Long distance runners benefit Utah economy

Long distance runners benefit Utah economy

Whether it’s down a mountain canyon or through a southern dessert, Utah has become a hot spot for long distance running. And it’s not just strapping on the shoes and testing your endurance, there is also an economic impact for the community. And where women were once not allowed, they often out number their male counterparts.
Whether it’s down a mountain canyon or through a southern dessert, Utah has become a hot spot for long distance running. And it’s not just strapping on the shoes and testing your endurance, there is also an economic impact for the community. And where women were once not allowed, they often out number their male counterparts.

“It has had a major economic impact on the city. We probably bring in about three plus million dollars a year from just outside the area,” said Kent Perkins, Leisure Services Director for St. George.

The St. George marathon has drawn runners from every state and many countries. It was named the best organized marathon by Runners World Magazine and also one of the most scenic races.

And once runners have experienced St. George, some decide to make it their permanent home.

“You see a lot of people who move here as a matter of fact because of the marathon. They kind of discover St. George,” said Perkins.

There are 38 marathons across Utah and many provide a positive economic impact to the community where they are held.

“Last year with 4000 people in the event and about a 1000 of those coming from out of state, between travel and hotel and food and shopping it ended up being about 1.1 million,” said Josh Rohatinsky, Big Cottonwood Marathon Race Director.


1.1 million dollars pumped into the community.

“So there is a big economic impact on the local community even with just a 4000 person event,” Rohatinsky continued.

So why running?

“There has been a very big public outcry about fears of obesity and running is a very simple way for somebody to try and battle that in their life,” said Travis Hildebrand, General Manager Salt Lake Running Company.

And compared to some sports, running is just more affordable

“A pair of shoes, a jog bra for a female, a good pair of socks and a pair of shorts and a running top and your equipped.”

Utah's diverse scenery makes for a perfect backdrop.

“The ability to run out of the canyons a long a river, with the beauty into the city is very unique to this area.”

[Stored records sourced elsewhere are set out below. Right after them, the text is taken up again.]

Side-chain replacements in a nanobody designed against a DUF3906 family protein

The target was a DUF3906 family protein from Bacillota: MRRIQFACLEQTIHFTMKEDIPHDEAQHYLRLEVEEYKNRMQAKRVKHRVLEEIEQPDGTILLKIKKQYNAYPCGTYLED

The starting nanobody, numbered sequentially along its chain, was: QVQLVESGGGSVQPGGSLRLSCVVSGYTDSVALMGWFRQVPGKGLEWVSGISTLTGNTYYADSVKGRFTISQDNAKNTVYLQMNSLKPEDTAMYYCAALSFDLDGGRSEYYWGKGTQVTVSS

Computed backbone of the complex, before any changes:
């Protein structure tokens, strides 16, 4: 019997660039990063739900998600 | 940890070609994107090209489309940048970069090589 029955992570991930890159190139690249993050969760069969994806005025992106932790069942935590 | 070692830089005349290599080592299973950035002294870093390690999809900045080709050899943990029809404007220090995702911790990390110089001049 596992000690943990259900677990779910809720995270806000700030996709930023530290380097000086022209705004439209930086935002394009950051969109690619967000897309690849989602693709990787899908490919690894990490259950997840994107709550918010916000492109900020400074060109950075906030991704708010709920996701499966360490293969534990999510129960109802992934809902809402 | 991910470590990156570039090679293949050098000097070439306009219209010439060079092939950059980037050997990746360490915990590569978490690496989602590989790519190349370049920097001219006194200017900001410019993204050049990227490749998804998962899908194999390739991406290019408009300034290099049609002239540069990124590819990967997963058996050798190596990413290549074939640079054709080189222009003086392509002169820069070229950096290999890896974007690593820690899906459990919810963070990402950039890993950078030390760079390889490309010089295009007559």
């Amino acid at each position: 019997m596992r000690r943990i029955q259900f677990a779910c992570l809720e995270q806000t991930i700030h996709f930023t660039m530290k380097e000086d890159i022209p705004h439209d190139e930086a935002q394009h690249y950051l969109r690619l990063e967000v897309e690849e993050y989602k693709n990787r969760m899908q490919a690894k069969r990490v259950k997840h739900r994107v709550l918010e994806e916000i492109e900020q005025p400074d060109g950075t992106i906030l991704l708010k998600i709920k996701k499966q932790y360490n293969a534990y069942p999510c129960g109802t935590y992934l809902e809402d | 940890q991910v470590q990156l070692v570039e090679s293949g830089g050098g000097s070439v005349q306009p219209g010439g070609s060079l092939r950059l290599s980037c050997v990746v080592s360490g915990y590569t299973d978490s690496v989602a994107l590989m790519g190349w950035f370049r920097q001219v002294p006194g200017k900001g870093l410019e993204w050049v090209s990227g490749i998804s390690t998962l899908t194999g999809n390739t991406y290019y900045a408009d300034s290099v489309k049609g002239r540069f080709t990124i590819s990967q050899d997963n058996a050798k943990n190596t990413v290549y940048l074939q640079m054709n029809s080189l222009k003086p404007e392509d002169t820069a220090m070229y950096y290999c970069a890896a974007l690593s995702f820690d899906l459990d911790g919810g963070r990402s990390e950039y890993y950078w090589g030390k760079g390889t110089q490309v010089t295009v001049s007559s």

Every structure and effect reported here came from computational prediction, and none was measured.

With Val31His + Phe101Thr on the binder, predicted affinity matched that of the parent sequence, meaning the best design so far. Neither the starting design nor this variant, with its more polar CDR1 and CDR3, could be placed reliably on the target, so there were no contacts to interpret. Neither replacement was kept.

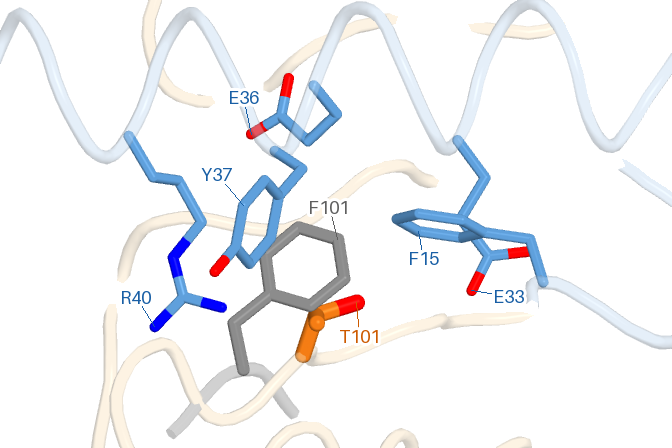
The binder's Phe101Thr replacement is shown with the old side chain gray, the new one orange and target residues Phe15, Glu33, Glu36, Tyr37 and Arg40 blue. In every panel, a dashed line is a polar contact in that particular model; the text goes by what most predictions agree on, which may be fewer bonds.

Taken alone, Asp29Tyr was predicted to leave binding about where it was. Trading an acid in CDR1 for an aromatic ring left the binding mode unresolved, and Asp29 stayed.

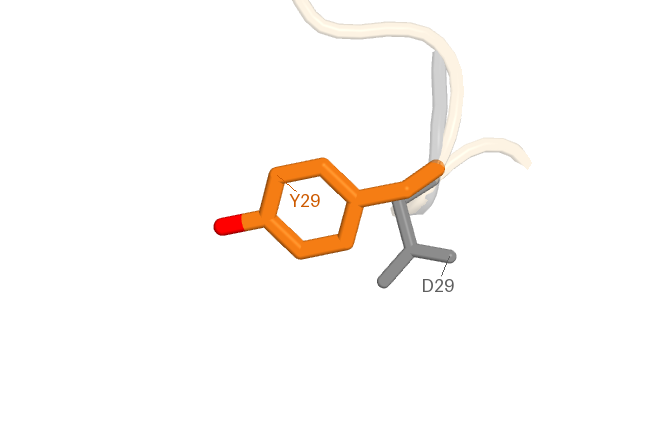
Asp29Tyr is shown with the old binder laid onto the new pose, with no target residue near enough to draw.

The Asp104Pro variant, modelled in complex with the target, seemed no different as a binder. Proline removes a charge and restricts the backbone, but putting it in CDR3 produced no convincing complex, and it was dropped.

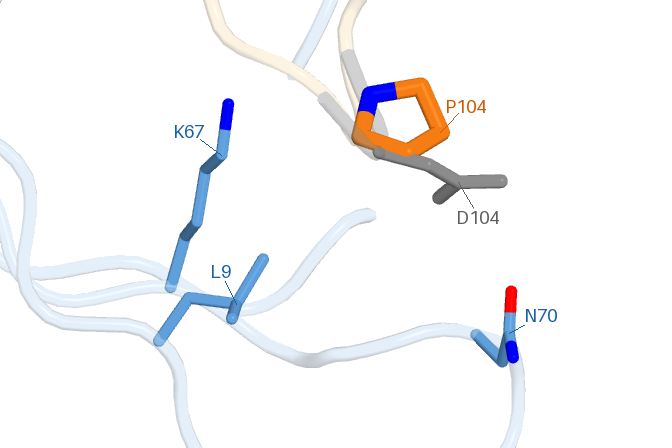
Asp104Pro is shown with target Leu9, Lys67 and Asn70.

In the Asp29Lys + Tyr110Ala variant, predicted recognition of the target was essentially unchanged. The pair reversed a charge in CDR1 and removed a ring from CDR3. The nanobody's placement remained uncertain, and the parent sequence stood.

“As people do these events and have a fun time doing them, they get addicted to it and they just want to do more and more," said Rohatinsky.

Did you know women were once banned from long distance running. It wasn't until 1981 that the Olympics had a marathon for women. Today it is not uncommon to see as many women as men. In the half marathon women often out number the men.

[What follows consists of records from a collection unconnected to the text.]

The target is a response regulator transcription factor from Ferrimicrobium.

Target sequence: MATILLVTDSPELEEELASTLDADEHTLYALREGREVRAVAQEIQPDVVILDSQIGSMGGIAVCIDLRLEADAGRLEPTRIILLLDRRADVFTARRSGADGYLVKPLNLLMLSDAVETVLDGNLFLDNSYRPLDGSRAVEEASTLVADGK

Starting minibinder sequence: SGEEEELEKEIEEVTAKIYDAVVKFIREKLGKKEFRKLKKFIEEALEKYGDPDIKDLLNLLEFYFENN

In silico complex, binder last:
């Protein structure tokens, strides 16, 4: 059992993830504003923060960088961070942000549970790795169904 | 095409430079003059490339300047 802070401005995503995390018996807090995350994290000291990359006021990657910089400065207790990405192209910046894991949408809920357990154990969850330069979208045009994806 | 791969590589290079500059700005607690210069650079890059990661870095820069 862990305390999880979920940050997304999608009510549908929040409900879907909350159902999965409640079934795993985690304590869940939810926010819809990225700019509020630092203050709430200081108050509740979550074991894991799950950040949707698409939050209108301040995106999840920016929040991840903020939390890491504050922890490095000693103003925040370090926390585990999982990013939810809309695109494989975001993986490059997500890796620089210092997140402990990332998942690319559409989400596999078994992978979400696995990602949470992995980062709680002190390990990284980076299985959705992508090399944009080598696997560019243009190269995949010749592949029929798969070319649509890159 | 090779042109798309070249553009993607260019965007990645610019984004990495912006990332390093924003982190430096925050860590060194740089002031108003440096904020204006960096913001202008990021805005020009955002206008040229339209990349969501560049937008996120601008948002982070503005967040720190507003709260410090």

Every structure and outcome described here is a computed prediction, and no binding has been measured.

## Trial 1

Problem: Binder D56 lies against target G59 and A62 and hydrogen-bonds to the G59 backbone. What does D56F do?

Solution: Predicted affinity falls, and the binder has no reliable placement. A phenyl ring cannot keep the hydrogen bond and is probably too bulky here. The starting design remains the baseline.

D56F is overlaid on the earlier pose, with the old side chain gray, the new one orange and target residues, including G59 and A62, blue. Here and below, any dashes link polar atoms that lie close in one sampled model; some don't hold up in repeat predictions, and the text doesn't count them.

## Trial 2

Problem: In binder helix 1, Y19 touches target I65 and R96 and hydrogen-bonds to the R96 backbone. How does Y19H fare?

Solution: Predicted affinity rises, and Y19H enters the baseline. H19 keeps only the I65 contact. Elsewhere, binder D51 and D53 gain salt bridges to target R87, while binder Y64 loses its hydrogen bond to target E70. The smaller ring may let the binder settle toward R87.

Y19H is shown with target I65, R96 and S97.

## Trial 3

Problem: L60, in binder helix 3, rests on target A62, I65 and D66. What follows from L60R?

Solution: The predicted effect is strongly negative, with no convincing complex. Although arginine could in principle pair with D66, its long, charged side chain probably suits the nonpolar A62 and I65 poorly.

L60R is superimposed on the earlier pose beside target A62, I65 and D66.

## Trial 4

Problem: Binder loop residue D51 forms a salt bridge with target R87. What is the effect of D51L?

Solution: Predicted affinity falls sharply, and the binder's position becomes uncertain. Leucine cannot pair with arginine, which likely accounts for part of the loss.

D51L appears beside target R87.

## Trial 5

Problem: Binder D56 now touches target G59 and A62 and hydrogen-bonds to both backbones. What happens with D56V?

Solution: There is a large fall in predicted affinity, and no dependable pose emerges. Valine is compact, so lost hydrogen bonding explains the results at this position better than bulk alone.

“This is our time to get together and kind of just release all that energy we have from dealing with our small children,” said Jessica Dalton, Spokesperson Salt Lake Running Company.
“As I get older also so I can keep up with my kids, to stay healthy enough so that I can go hiking with them, chase after my grandkids,” said Mitra Egbert who is a long distance runner.

And because many of these events go through city streets it provides an opportunity for the community to get involved.

“It gives a rallying point. It creates an opportunity for the community to give its best foot forward. And so it’s a rallying point and we have tremendous support from volunteers and the community,” said Perkins.

Good for the community, good for your health and a positive economic impact.

“There's nothing like getting up into the canyons, going up in the foothills along the trails and be able to have time by yourself, its kind of a natural way to distress,” said Egbert.